WHAT YOU HAVE TO DO » Take from the material every line that contains the word "Repeated".

DATA EXTRACTS »
====
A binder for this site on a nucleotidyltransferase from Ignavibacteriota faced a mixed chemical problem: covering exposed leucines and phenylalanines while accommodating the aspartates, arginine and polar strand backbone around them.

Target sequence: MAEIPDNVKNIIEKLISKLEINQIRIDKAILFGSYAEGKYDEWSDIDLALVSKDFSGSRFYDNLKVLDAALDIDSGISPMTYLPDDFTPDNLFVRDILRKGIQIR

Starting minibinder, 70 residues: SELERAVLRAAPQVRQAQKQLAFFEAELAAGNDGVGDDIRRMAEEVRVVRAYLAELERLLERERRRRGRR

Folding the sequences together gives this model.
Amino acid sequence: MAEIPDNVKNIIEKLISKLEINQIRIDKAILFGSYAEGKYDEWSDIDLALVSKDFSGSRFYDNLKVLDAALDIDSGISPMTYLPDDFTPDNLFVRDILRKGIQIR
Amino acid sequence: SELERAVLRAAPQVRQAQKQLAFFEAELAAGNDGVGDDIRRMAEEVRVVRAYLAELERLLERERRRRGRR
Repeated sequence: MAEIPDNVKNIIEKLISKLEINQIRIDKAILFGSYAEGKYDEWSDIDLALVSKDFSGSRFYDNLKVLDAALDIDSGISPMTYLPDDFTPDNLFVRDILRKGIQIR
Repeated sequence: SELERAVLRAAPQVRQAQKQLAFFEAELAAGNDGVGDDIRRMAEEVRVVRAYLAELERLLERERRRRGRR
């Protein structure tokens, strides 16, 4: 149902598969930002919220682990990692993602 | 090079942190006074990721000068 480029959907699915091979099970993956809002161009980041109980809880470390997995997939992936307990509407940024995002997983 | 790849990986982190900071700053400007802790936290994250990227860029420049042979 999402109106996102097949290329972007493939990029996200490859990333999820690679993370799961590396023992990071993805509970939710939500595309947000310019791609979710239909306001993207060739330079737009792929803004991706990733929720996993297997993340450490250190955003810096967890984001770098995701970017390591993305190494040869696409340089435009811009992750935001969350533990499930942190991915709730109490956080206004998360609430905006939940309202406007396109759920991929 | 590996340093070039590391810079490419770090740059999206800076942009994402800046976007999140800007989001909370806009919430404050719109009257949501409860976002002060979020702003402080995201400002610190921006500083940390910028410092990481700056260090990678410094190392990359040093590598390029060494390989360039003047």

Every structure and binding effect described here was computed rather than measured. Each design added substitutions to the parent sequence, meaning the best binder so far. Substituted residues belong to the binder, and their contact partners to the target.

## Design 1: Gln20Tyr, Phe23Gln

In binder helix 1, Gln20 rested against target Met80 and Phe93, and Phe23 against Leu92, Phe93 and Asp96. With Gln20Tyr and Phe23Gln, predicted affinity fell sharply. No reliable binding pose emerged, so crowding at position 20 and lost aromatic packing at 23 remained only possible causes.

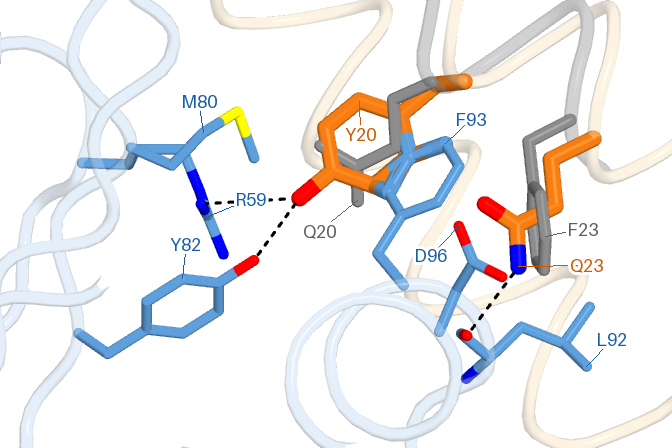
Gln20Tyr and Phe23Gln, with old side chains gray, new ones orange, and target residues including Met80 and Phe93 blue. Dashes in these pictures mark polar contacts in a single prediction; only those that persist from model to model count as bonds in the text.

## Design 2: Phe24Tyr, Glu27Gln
====
RESPONSE BOX »
Repeated sequence: MAEIPDNVKNIIEKLISKLEINQIRIDKAILFGSYAEGKYDEWSDIDLALVSKDFSGSRFYDNLKVLDAALDIDSGISPMTYLPDDFTPDNLFVRDILRKGIQIR
Repeated sequence: SELERAVLRAAPQVRQAQKQLAFFEAELAAGNDGVGDDIRRMAEEVRVVRAYLAELERLLERERRRRGRR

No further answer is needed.